La pentola inizia a bollire piu forte generando un rumore insopportabile. Lei si volta prendendomi la testa fra i palmi e lanciandomi in terra. Le osservo il volto, bianco come la neve. Un fumo scuro fuoriesce dal calderone bollente impadronendosi della stanza. La donna tiene in mano una spada color turchese muovendosi verso di me. Indietreggio tastando con le dita la cintura in cerca di un'arma. Il fumo ormai rende impossibile vedere a più di un palmo di distanza. L'aria mi soffoca mentre cerco nella stanza, ormai priva delle stesse finestre, qualcosa che possa aiutarmi. Respiro a fatica mentre la donna non sembra accorgersi di nulla, il volto non lascia trasparire alcuna emozione che sia essa positiva o negativa. La donna alza la spada in aria, pronta a fendere un colpo, alle sue spalle un fuoco divampa fino al soffitto.

Qualcuno bussa, il fumo schiarisce in direzione della porta d'entrata. La donna rivolge l'attenzione al rumore abbassando la lama incandescente.
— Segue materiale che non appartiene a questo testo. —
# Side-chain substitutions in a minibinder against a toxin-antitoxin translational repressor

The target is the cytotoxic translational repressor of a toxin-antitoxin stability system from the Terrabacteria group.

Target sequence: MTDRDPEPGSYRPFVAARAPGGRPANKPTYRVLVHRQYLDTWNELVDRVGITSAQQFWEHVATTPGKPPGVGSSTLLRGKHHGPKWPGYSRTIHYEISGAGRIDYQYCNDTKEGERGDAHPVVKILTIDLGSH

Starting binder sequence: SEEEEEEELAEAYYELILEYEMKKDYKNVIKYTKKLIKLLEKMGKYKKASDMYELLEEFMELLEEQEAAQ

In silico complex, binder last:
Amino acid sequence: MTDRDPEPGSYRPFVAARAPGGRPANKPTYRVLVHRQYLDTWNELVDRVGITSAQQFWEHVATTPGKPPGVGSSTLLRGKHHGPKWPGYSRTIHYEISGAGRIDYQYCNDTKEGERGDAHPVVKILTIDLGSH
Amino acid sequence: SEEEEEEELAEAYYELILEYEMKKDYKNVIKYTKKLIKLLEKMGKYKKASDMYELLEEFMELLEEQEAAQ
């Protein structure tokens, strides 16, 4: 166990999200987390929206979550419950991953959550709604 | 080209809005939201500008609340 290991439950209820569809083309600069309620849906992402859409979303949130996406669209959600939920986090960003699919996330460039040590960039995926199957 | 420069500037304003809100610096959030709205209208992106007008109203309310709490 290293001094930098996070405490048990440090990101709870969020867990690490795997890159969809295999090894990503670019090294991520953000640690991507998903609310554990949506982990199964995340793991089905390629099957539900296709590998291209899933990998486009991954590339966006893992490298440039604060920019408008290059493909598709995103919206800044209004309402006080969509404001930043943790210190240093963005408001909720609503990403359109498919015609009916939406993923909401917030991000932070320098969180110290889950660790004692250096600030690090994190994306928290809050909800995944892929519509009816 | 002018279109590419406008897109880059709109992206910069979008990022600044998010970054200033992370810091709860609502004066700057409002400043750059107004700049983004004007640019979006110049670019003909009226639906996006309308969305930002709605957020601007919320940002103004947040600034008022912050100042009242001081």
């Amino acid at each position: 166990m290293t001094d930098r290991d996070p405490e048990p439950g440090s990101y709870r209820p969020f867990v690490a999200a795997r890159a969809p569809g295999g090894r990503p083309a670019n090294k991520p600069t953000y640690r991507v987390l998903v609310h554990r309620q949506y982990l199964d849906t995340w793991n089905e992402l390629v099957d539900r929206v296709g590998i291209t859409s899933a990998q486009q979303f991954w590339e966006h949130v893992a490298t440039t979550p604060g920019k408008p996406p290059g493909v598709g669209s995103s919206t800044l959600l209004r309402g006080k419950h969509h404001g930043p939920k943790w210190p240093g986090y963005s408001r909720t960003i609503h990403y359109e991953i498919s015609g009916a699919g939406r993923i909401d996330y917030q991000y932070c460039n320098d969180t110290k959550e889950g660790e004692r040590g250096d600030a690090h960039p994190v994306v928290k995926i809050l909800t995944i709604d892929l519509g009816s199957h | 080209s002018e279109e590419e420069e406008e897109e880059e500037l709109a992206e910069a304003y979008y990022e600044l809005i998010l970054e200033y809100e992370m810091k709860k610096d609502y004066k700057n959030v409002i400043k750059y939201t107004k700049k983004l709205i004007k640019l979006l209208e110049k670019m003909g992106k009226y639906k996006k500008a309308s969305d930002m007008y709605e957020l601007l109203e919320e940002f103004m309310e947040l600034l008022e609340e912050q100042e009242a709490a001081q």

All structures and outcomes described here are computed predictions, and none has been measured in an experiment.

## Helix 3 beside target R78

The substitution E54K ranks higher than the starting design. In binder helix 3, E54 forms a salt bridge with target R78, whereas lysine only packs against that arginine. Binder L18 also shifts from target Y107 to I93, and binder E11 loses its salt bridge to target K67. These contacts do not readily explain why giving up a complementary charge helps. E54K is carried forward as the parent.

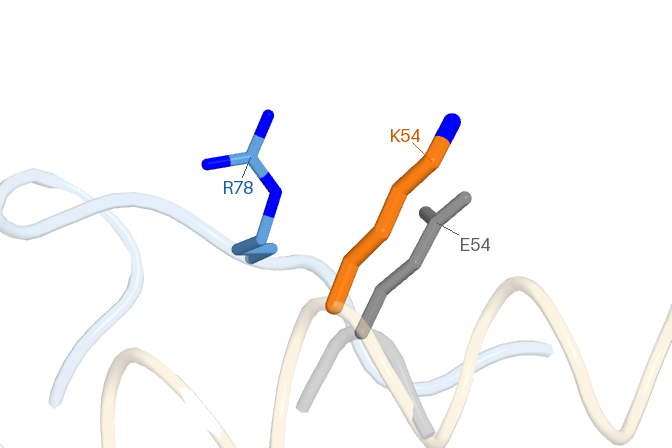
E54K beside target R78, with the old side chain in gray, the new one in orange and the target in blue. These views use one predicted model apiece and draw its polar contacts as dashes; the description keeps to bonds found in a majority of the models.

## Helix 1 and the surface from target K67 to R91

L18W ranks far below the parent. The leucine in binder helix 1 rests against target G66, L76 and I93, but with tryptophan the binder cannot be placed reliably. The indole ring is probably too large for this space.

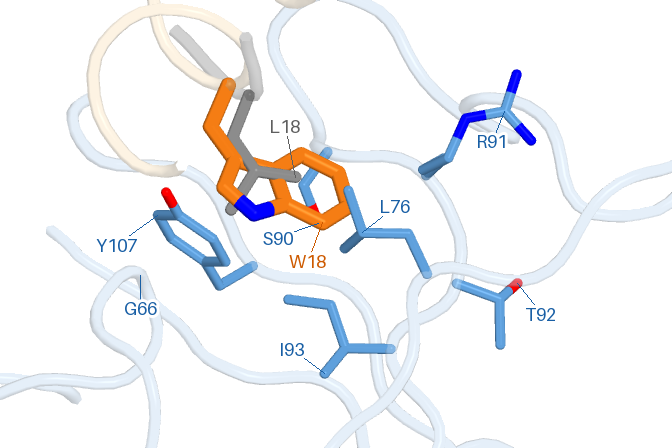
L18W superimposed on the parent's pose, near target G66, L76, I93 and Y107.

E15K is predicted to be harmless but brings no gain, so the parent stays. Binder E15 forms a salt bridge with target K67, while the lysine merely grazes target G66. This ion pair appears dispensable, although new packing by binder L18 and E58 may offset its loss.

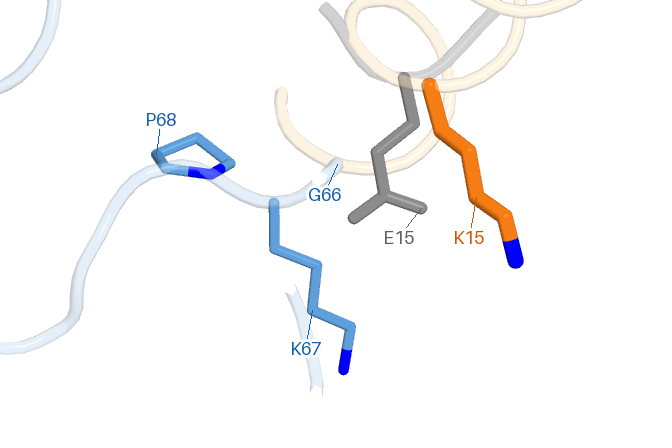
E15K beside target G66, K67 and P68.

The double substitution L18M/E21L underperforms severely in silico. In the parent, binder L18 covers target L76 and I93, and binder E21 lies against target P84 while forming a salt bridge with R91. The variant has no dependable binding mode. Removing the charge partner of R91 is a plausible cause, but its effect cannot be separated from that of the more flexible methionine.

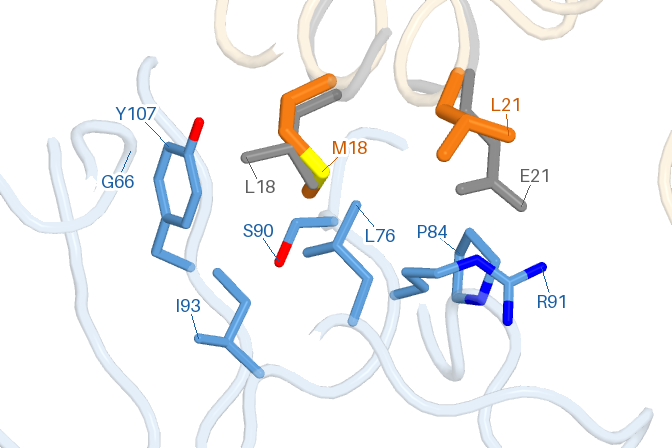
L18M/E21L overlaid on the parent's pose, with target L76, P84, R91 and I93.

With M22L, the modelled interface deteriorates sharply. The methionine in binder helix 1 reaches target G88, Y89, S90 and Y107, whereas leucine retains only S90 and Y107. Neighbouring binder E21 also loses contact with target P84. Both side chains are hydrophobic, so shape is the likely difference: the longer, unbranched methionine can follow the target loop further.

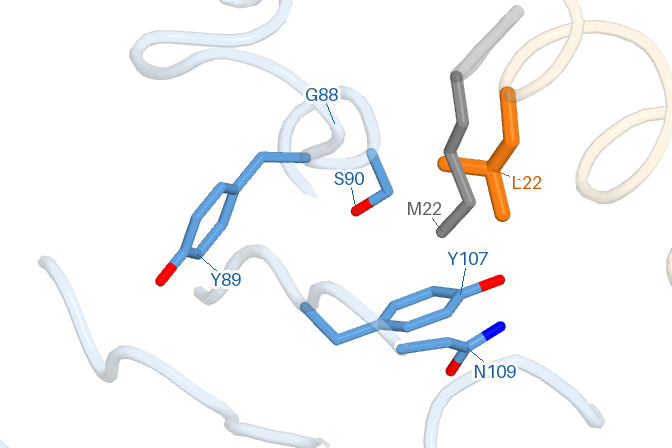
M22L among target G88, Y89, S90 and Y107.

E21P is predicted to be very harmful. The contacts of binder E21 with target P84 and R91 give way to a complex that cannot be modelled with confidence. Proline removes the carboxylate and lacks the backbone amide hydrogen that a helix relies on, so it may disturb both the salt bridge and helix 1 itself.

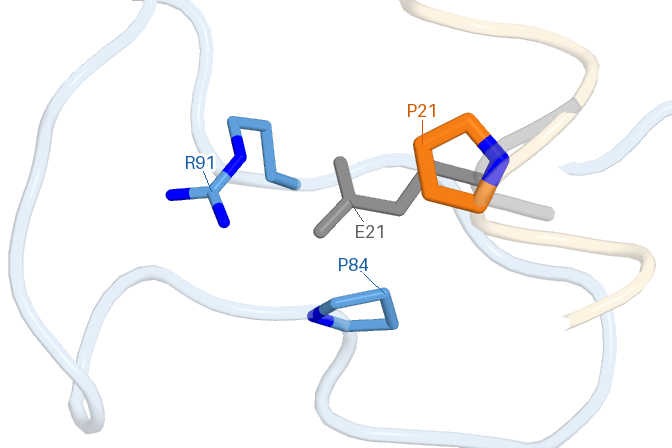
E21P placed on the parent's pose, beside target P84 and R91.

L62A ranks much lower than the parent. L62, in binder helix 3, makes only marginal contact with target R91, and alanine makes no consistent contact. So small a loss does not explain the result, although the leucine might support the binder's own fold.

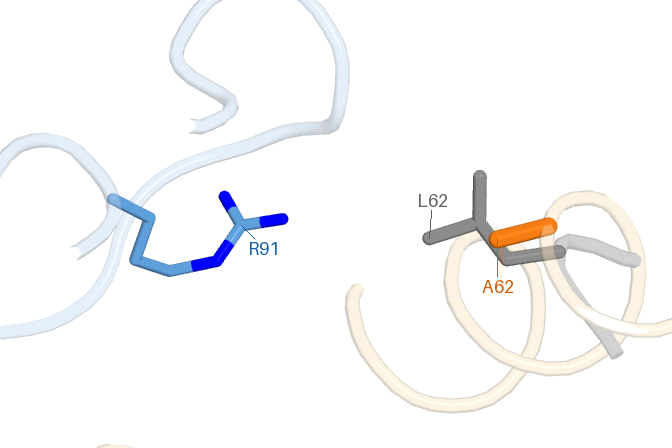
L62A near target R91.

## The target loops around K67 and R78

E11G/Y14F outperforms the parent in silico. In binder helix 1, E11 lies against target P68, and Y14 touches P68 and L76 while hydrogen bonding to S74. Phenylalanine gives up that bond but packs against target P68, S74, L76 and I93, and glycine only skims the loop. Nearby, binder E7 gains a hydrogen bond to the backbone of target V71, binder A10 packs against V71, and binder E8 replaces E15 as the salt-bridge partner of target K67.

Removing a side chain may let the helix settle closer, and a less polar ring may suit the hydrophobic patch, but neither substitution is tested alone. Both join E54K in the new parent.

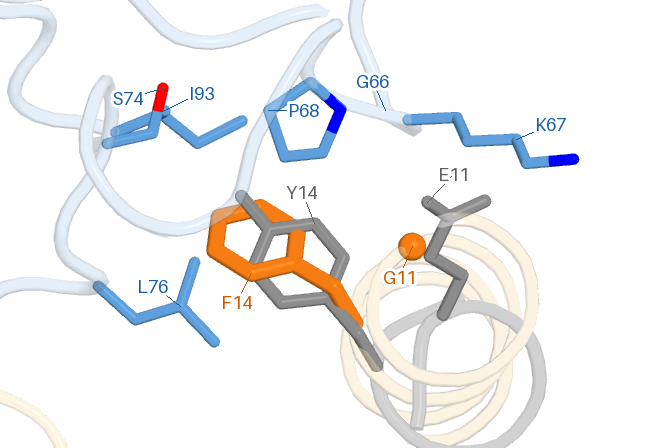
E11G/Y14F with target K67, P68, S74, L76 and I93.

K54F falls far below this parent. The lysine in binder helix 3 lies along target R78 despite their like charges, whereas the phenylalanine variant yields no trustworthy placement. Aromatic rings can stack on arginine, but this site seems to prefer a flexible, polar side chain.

Cammina verso l'ingresso con calma e tranquillità come avesse dimenticato o ignorasse ciò che sta accadendo. La vorrei fermare, vorrei urlare ma la bocca è cucita da parte a parte. La porta si spalanca ammaccando il muro a cui si affaccia. Fuori, la meravigliosa giornata vista poco prima sembra solo un bel ricordo. Tuoni e saette illuminano il cielo scuro di rosso, fulmini scarlatti fanno risuonare l'intera pianura. La donna alza la spada parando il colpo di un'altra spada laser brandita da un avversario invisibile. L'arma del nemico, dal rosso diventa blu, come quella della donna. Una mano le afferra la caviglia prima che possa sferrare un colpo facendola cadere testa a terra. Tenta inutilmente di liberarsi vibrando colpi in aria. Il colore blu della spada, che prima contrastava il cielo sanguinante, svanisce in una nuvola di fumo mentre viene trascinata fuori.
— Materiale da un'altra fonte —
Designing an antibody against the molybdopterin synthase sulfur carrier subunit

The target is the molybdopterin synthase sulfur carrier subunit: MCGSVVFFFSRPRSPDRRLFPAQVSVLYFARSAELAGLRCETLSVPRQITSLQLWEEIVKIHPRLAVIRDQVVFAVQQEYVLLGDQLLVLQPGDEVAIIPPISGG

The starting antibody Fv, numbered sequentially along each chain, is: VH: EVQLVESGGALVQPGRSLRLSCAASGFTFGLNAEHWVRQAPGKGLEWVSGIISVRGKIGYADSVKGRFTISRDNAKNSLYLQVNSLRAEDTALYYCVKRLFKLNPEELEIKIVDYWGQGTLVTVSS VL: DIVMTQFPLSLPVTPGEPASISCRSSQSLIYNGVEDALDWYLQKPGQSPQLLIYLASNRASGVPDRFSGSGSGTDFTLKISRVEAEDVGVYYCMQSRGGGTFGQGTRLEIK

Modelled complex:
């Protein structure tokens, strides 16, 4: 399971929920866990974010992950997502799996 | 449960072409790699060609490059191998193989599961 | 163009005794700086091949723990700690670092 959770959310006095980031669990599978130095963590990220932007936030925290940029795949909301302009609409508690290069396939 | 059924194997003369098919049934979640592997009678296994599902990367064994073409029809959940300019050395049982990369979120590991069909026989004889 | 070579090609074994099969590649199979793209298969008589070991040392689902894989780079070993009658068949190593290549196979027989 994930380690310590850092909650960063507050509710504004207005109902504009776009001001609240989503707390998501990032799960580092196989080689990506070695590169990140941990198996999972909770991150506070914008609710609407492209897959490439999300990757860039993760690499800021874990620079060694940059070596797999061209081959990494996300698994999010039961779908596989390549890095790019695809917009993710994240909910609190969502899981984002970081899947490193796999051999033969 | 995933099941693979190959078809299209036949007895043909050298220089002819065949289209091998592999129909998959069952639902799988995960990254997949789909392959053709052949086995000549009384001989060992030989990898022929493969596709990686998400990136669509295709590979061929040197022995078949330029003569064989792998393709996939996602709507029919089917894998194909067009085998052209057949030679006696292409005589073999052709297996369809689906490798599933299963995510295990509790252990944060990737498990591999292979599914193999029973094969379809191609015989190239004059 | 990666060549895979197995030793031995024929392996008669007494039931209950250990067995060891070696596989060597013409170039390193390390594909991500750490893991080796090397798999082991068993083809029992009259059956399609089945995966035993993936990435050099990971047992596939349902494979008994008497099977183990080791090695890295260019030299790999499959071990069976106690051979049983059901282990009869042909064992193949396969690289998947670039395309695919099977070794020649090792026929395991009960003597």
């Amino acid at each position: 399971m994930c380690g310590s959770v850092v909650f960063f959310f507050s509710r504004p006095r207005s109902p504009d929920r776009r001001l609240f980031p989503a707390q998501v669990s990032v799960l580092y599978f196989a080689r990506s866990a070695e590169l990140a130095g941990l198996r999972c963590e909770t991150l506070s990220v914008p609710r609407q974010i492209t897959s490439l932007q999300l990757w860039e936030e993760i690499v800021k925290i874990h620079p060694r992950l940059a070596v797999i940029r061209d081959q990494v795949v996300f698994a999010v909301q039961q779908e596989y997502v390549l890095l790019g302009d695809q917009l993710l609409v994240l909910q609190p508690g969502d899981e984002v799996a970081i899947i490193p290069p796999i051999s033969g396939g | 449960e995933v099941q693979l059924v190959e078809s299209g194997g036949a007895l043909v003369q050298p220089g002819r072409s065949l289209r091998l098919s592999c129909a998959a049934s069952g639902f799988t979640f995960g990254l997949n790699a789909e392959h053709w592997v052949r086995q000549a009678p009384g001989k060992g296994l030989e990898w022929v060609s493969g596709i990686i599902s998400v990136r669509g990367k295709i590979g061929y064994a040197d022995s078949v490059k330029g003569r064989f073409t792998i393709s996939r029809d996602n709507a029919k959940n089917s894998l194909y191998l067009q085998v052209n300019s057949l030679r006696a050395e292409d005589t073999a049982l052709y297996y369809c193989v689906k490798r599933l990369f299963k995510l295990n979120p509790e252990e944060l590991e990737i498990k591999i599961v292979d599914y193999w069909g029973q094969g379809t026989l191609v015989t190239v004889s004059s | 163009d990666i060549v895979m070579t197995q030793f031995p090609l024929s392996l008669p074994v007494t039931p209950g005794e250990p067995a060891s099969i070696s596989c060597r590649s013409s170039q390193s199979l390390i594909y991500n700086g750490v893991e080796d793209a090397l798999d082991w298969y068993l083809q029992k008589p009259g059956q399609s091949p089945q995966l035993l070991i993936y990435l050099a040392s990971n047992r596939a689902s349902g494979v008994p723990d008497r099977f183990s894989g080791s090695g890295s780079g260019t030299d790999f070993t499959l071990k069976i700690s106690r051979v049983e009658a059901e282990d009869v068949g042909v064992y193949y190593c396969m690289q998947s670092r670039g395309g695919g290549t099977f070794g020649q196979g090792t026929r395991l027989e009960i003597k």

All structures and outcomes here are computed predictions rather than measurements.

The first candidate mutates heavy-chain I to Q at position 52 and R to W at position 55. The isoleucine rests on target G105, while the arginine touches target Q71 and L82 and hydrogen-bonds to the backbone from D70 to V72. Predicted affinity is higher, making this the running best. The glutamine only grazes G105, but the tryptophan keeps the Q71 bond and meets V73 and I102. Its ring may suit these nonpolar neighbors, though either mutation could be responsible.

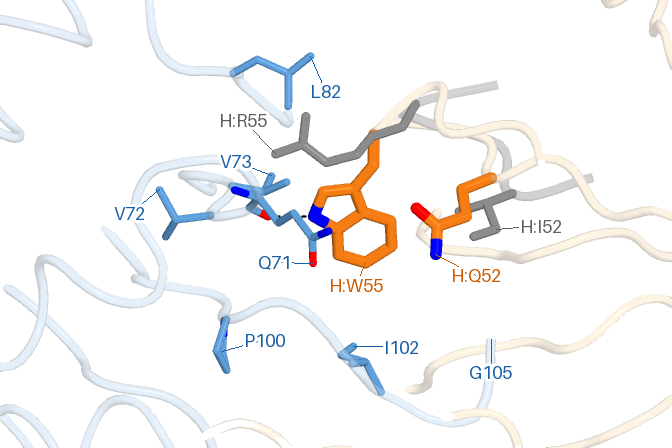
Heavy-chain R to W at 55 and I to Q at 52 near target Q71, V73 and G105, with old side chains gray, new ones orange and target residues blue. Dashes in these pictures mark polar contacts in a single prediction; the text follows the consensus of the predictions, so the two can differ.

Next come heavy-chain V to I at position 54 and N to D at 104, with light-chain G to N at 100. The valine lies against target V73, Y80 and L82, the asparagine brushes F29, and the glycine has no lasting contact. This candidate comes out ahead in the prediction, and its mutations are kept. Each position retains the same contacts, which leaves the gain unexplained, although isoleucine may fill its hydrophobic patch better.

Vedo la porta, il cammino sembra sicuro, per quanto sicura possa essere una casa in fiamme. Potrei fuggire ma non riesco. Travi cadono dal soffitto in fiamme, le pareti scricchiolano mentre vengono consumate dal fuoco, il fumo mi brucia la trachea, il calore mi ustiona la pelle nuda, il calderone si rovescia a terra, i pilastri portanti crollano su loro stessi, le pareti si sgretolano. L'odore di legno bruciato, il sapore sul palato di cenere e morte, pensavo... anzi, speravo di non dover sentire più nulla del genere. Alzo lo sguardo sul tetto vedendo l'intera casa crollarmi addosso.
"Kel! Kel!". Urla una voce dal cielo. Chiudo gli occhi rimanendo per terra, sdraiato fra le fiamme, accettando silenziosamente il destino affidatomi dalla forza.